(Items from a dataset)
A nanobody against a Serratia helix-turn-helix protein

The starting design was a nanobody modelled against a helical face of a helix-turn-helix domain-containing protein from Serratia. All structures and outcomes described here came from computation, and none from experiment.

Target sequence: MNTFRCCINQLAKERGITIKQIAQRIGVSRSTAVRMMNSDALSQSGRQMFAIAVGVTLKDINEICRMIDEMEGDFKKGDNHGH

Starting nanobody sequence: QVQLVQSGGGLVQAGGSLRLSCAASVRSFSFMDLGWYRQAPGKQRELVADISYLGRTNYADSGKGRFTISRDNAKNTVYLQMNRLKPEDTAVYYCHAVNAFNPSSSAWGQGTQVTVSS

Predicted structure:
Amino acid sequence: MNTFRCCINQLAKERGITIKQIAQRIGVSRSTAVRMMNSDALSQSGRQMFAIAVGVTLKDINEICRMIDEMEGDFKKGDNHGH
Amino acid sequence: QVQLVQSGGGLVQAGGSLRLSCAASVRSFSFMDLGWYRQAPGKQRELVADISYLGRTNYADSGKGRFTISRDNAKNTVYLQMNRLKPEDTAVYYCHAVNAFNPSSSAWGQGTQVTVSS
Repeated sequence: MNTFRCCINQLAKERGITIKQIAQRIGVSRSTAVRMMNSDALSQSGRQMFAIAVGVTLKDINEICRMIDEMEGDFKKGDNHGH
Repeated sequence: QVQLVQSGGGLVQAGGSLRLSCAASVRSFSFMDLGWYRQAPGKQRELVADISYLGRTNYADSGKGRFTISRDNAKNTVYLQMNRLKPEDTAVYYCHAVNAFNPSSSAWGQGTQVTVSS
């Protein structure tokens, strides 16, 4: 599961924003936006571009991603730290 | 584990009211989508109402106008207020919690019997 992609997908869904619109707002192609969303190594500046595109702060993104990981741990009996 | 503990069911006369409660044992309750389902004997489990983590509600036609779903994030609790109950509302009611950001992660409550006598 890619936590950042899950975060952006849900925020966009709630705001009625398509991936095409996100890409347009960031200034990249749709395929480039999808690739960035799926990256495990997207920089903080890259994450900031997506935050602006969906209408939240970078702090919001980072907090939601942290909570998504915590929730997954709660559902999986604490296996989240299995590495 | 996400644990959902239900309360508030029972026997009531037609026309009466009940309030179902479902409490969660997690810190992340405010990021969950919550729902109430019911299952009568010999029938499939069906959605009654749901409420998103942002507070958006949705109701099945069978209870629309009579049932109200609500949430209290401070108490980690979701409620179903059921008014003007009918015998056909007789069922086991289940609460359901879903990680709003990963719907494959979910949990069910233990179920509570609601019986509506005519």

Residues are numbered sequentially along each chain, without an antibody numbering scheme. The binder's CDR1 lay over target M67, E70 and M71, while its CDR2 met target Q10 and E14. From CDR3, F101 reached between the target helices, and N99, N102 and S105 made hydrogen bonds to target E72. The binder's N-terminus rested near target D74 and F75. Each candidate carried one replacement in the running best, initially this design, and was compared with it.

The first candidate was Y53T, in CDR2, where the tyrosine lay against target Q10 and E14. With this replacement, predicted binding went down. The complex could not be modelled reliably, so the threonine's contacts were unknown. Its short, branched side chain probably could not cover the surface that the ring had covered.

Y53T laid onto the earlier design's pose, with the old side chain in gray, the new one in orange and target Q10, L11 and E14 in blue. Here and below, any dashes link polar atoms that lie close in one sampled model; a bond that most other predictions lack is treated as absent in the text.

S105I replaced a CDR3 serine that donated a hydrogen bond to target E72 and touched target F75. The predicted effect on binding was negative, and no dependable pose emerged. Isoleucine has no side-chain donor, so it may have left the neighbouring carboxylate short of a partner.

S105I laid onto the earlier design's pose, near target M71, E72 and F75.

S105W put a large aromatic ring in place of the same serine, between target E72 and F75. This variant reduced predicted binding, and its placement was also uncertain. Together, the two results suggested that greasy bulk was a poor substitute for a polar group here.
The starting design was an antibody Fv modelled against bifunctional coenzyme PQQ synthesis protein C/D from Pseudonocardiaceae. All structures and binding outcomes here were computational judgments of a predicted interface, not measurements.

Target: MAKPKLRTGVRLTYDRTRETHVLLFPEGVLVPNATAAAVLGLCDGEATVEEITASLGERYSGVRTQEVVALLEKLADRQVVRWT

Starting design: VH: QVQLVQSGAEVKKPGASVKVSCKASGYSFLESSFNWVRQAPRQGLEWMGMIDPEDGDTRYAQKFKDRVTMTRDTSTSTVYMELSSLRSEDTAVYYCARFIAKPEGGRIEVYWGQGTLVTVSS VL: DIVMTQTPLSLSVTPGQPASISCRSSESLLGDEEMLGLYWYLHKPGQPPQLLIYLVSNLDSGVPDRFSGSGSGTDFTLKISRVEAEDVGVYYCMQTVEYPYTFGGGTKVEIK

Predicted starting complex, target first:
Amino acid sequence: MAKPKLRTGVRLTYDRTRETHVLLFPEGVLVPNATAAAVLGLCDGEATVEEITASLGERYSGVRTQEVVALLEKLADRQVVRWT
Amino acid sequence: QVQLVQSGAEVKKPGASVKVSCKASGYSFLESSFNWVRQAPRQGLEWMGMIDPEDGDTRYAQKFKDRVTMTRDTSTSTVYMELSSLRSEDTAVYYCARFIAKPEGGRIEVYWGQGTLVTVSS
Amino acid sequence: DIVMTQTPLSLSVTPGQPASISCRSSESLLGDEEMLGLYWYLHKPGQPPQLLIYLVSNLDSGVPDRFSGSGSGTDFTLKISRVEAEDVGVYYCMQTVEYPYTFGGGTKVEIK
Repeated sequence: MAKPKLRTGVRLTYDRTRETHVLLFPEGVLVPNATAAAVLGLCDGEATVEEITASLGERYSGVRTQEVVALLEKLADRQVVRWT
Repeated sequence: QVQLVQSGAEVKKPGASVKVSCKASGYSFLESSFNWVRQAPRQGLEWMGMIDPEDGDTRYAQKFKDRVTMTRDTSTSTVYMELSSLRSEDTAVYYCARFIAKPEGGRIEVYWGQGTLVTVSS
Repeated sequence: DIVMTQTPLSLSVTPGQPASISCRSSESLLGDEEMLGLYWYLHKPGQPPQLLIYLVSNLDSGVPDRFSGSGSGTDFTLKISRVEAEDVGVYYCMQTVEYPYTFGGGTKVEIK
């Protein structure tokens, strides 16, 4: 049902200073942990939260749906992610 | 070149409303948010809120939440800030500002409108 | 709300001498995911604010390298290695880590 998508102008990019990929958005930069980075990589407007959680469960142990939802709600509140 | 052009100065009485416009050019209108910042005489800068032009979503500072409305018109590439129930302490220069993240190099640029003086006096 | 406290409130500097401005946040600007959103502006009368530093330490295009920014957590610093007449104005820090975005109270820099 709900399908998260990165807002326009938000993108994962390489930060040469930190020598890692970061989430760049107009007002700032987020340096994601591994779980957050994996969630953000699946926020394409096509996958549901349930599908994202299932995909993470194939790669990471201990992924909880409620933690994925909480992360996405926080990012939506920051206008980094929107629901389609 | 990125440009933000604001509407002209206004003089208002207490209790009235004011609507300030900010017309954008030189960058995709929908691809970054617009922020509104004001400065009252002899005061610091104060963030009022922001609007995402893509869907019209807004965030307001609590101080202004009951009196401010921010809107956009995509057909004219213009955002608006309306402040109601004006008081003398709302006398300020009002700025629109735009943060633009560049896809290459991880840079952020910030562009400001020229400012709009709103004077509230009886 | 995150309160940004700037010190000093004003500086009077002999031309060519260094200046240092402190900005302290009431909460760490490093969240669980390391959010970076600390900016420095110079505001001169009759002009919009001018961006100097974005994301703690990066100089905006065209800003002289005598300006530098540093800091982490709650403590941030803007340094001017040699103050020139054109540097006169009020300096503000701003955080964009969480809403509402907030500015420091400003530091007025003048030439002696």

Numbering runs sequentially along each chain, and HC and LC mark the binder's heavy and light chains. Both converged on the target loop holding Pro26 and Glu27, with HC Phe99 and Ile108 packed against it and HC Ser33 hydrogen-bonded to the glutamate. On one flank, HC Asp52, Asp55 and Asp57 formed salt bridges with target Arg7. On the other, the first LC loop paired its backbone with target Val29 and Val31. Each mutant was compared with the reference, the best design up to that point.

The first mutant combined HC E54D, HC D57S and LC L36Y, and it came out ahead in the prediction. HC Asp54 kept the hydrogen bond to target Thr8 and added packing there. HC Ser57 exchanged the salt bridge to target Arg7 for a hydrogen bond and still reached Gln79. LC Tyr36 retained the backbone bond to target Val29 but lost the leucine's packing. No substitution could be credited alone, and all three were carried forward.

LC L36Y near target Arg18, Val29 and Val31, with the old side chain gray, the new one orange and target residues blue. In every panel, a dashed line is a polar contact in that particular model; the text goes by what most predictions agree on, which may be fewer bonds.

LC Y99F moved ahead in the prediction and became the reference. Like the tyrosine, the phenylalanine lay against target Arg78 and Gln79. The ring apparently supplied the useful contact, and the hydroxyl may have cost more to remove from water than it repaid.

[Work to be completed]
In the records, which lines use the word "have"? Report them.

[Output for this task]
S105I replaced a CDR3 serine that donated a hydrogen bond to target E72 and touched target F75. The predicted effect on binding was negative, and no dependable pose emerged. Isoleucine has no side-chain donor, so it may have left the neighbouring carboxylate short of a partner.
LC Y99F moved ahead in the prediction and became the reference. Like the tyrosine, the phenylalanine lay against target Arg78 and Gln79. The ring apparently supplied the useful contact, and the hydroxyl may have cost more to remove from water than it repaid.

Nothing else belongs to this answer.